В Третьяковке Алексей много рассказывал о картинах. Неожиданно для себя Паша в этот день нашел здесь так много желаемого для души: интересные проникновенные лица, широкие раздольные реки, дремучие леса, луга и поля.
В первом зале на Пашу смотрела грациозная царица Анна Иоанновна, добродушный молодой царь Михаил Федорович и серьезный Петр Третий, изображенный в подростковом возрасте.
Алексей обратил на это внимание:
– Вот молодой царь, почти вашего возраста, а глаза-то вовсе не детские…
Паше понравились доброжелательные портреты царей и пропитанные мудростью лица их приближенных.
– А как вы думаете, существовали художники до этого периода? – поинтересовался Алексей.
– Наверное, – неуверенно отреагировал Игорь.
Алексей объяснил, что раньше в основном писали иконы, которые являлись художественным выражением изобразительного творчества.

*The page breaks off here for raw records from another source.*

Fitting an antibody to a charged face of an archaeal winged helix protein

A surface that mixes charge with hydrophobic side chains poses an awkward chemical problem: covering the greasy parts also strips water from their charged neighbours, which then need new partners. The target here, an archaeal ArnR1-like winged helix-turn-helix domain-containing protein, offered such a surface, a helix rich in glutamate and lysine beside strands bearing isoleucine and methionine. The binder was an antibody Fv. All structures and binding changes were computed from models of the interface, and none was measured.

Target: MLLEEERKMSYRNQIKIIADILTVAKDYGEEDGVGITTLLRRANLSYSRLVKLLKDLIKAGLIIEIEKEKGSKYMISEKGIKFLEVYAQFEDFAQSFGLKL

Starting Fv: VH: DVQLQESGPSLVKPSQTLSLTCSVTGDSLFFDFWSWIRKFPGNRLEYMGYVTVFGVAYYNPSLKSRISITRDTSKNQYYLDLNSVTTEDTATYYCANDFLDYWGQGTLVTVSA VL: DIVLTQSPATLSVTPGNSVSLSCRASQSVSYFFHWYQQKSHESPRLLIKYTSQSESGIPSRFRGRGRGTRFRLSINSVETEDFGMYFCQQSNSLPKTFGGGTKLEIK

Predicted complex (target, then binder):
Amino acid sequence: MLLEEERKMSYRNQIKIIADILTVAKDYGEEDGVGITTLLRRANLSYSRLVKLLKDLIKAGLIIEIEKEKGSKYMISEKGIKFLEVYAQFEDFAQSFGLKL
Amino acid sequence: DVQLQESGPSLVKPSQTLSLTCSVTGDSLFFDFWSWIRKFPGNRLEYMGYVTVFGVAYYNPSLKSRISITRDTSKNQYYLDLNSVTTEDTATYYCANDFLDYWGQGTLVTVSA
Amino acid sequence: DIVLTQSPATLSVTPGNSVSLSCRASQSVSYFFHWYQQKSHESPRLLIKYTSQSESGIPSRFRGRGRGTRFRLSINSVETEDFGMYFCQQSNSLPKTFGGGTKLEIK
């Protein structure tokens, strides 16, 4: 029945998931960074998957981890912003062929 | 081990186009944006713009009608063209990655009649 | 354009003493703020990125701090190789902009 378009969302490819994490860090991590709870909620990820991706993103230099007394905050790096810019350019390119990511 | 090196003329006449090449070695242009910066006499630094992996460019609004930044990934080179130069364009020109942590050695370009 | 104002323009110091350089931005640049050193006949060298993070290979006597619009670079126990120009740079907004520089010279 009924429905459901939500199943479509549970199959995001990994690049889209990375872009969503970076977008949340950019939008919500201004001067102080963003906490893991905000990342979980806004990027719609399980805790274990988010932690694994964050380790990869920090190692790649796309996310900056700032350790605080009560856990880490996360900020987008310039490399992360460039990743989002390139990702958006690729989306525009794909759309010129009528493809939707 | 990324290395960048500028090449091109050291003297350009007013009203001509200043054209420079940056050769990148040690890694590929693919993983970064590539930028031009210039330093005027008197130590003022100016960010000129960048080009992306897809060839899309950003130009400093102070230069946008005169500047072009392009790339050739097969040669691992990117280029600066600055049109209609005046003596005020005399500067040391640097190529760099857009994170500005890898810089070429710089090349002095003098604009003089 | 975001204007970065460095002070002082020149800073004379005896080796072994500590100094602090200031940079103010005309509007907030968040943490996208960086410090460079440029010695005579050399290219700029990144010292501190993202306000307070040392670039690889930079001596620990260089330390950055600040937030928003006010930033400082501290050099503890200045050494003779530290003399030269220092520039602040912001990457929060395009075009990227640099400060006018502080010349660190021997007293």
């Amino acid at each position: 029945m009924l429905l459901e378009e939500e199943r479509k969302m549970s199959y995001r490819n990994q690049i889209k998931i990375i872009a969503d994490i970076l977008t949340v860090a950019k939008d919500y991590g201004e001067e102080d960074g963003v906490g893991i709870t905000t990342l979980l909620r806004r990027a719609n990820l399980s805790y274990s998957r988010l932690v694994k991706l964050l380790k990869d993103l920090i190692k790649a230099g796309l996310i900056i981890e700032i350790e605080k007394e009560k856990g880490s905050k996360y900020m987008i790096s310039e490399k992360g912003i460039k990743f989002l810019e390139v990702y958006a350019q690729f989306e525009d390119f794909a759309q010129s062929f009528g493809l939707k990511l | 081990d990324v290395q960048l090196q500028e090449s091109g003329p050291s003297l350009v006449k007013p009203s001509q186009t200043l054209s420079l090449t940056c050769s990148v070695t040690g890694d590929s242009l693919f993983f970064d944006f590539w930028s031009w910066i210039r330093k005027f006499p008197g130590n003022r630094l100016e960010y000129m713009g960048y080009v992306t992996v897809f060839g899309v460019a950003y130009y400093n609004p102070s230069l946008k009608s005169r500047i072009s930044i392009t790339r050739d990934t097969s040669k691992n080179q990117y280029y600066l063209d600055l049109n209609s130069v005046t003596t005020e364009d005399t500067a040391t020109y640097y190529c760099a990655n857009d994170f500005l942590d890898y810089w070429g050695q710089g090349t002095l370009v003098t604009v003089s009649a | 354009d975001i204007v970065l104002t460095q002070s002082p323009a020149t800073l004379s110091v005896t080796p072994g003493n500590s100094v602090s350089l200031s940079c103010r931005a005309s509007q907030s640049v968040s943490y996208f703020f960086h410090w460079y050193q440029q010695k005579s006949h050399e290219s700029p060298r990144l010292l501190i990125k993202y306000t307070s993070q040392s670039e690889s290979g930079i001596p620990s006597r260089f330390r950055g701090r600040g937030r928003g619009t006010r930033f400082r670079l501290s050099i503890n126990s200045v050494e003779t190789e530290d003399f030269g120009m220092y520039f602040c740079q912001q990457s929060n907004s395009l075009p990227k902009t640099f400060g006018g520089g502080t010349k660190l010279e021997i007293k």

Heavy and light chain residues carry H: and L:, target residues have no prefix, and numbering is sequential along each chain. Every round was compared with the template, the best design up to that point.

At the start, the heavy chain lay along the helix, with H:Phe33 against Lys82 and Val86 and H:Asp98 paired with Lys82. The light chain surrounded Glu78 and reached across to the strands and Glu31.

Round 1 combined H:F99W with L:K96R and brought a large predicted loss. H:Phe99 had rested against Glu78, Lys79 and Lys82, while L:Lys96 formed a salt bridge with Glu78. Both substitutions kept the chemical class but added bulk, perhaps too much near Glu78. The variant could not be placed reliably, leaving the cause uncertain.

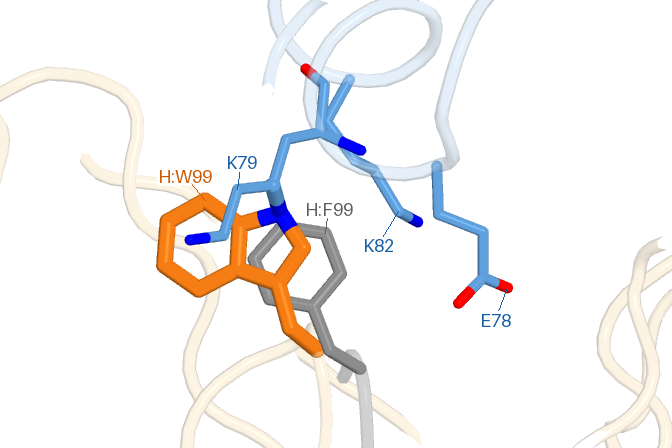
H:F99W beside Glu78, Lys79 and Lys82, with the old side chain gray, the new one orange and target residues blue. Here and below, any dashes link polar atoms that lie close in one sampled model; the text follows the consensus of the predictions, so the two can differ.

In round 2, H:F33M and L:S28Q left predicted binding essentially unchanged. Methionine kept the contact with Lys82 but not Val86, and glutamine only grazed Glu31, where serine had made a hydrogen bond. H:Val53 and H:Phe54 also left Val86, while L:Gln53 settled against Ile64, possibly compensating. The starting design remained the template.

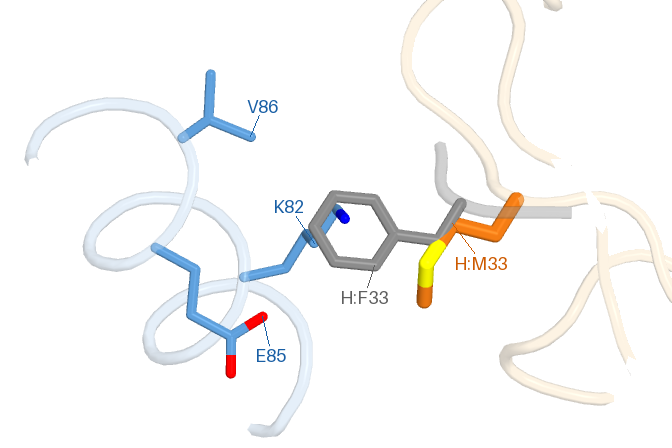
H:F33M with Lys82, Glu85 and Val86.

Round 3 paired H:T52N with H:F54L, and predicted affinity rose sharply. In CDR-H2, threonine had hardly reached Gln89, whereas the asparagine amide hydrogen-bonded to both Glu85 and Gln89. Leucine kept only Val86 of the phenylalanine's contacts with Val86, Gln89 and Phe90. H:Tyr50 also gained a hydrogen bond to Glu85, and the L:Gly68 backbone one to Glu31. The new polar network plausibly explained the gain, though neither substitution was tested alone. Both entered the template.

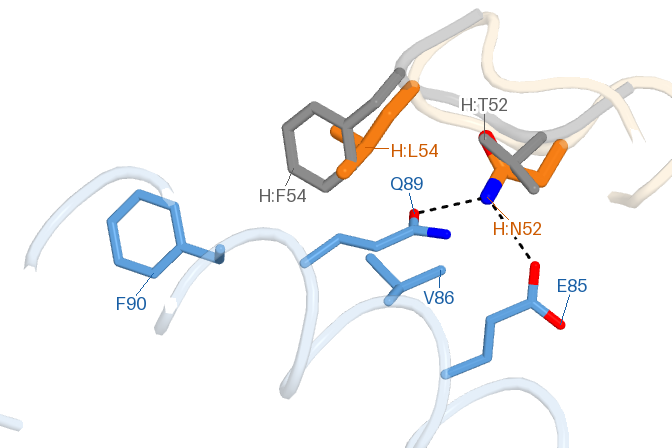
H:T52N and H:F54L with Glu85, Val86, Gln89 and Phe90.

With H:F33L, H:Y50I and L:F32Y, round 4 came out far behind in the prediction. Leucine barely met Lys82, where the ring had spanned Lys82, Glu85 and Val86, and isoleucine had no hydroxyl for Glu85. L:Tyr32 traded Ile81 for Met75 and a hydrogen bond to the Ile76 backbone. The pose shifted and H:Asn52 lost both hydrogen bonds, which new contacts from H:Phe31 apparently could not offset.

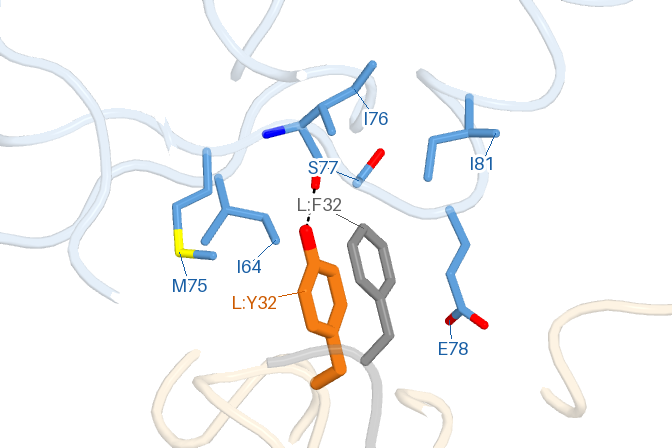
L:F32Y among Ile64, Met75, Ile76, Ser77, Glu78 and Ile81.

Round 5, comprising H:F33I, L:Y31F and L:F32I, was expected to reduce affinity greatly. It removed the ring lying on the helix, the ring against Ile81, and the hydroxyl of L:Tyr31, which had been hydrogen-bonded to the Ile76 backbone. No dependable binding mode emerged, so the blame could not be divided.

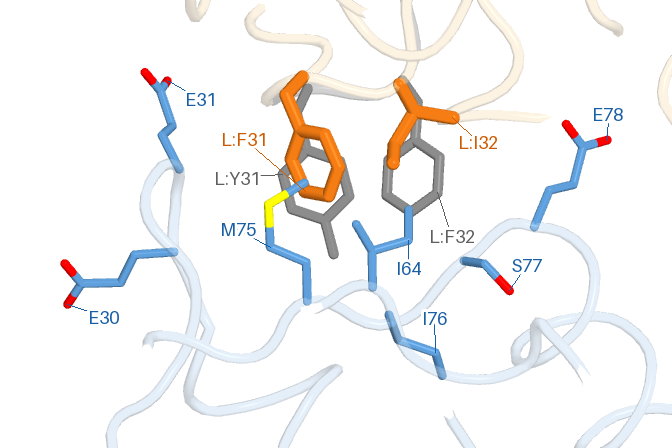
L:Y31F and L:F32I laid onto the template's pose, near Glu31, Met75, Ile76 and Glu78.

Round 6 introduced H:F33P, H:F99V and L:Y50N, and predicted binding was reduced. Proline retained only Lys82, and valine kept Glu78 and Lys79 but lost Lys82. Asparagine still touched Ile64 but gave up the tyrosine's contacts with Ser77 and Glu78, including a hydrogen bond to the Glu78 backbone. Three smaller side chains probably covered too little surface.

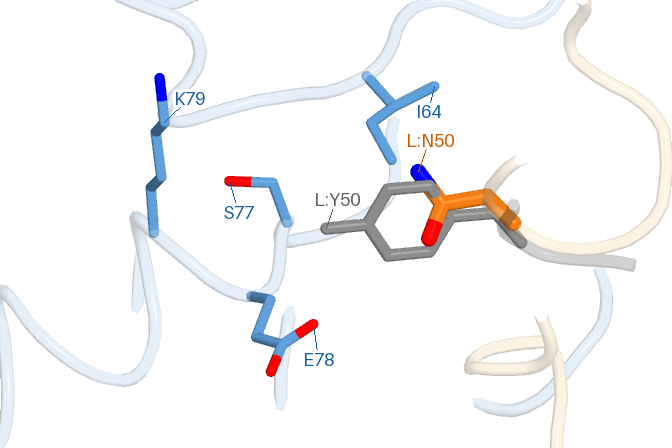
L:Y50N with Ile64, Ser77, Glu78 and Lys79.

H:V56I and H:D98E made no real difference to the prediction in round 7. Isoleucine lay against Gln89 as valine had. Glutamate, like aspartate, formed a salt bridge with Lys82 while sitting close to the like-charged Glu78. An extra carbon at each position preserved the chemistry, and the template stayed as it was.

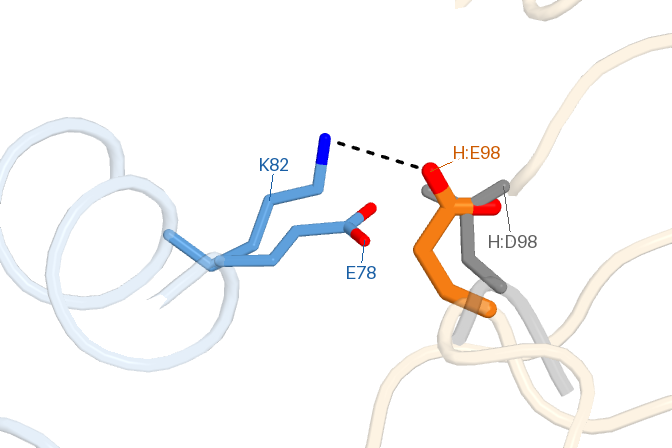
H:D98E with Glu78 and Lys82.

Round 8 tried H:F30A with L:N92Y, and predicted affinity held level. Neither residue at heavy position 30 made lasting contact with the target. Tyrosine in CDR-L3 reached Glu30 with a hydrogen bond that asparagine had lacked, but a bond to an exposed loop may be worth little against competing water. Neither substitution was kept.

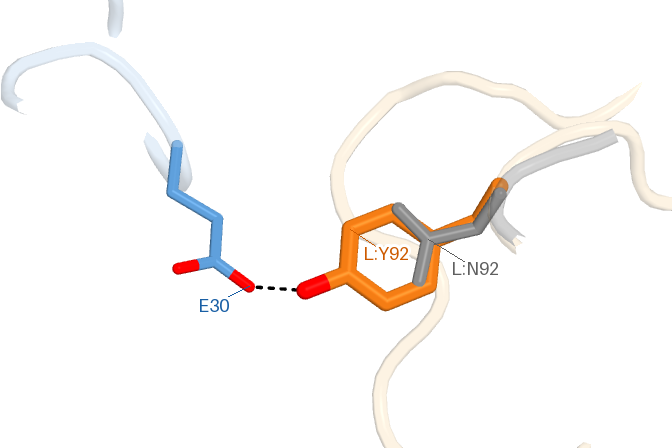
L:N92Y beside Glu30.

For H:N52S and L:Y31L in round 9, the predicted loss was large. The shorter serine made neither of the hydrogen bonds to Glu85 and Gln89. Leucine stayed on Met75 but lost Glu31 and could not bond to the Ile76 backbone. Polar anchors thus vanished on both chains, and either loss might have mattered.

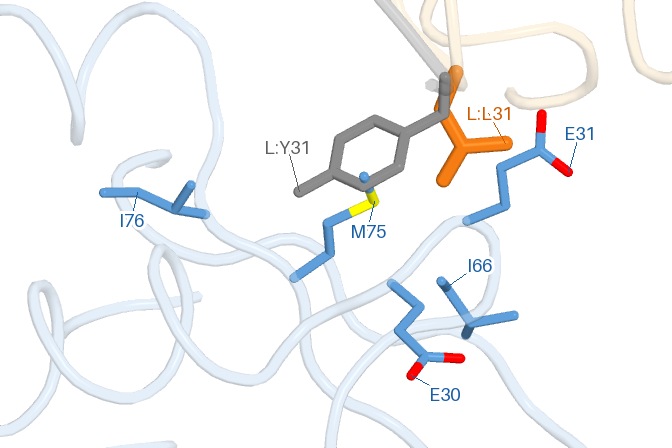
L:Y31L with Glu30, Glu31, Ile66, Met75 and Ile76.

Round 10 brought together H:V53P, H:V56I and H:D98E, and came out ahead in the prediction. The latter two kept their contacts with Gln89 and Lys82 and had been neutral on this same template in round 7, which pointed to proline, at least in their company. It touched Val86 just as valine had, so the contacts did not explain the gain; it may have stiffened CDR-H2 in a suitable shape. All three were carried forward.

– Разве иконы это творчество? – заметил Паша.
– Конечно, их тоже кто-то писал, а потом начали писать портреты людей.
– Некоторые люди похожи на лики икон, – произнес Паша.

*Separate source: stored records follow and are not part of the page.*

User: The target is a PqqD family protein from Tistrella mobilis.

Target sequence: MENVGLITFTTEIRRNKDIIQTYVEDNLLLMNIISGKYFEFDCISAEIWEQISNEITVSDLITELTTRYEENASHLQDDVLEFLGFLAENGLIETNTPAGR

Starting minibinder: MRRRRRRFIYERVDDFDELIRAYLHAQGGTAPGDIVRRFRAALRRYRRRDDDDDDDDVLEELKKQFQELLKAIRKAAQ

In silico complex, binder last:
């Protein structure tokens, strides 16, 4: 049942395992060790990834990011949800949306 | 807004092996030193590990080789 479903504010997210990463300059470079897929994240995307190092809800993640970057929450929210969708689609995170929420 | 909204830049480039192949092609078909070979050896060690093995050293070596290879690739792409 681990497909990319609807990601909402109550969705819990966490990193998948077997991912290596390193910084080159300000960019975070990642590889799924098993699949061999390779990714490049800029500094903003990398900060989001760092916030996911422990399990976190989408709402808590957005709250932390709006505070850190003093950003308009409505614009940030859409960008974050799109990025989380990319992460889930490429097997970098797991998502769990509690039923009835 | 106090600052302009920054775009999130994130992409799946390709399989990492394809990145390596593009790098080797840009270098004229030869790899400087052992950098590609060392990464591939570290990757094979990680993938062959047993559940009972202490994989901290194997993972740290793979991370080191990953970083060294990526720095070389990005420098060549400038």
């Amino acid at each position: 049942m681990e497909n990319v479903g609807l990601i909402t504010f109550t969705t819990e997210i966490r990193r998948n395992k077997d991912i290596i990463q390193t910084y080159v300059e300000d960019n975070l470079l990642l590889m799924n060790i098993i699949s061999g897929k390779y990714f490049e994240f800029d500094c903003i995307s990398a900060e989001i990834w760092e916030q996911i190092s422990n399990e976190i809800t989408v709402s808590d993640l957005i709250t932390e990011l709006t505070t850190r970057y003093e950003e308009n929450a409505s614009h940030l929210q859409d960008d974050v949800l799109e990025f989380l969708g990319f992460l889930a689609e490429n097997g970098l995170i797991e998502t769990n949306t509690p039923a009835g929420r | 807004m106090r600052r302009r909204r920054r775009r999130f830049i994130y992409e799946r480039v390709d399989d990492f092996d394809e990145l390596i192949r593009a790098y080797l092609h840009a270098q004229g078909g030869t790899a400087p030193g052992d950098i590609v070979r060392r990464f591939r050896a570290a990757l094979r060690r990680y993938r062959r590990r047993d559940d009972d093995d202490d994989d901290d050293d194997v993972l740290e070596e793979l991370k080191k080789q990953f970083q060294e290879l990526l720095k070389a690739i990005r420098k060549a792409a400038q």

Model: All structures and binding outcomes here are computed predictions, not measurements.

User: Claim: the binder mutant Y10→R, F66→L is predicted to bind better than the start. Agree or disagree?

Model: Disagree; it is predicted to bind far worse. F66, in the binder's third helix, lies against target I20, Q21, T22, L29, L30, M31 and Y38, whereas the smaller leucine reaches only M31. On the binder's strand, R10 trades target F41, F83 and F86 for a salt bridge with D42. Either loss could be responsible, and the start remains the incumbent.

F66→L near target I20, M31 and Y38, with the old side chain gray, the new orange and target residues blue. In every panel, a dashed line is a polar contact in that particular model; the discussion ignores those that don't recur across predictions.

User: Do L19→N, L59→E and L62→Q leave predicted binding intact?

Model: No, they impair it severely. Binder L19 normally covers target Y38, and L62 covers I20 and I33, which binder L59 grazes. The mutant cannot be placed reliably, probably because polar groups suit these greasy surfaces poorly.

– Верно… Ты хорошо назвал их ликами. Кто тебе говорил об иконах? – прищурился Алексей.
– Бабушка… У нее в комнате красивая икона Николая Чудотворца, – тихо ответил Паша.
– А ты наблюдательный… Иконы – нечто другое, чем портреты.
– Я знаю… Бабушка мне говорила…
Алексей одобрительно посмотрел на него. Он замолчал и повел ребят по другим залам, где помимо парадных портретов правителей и придворных находились весьма интересные лица и среднего сословия.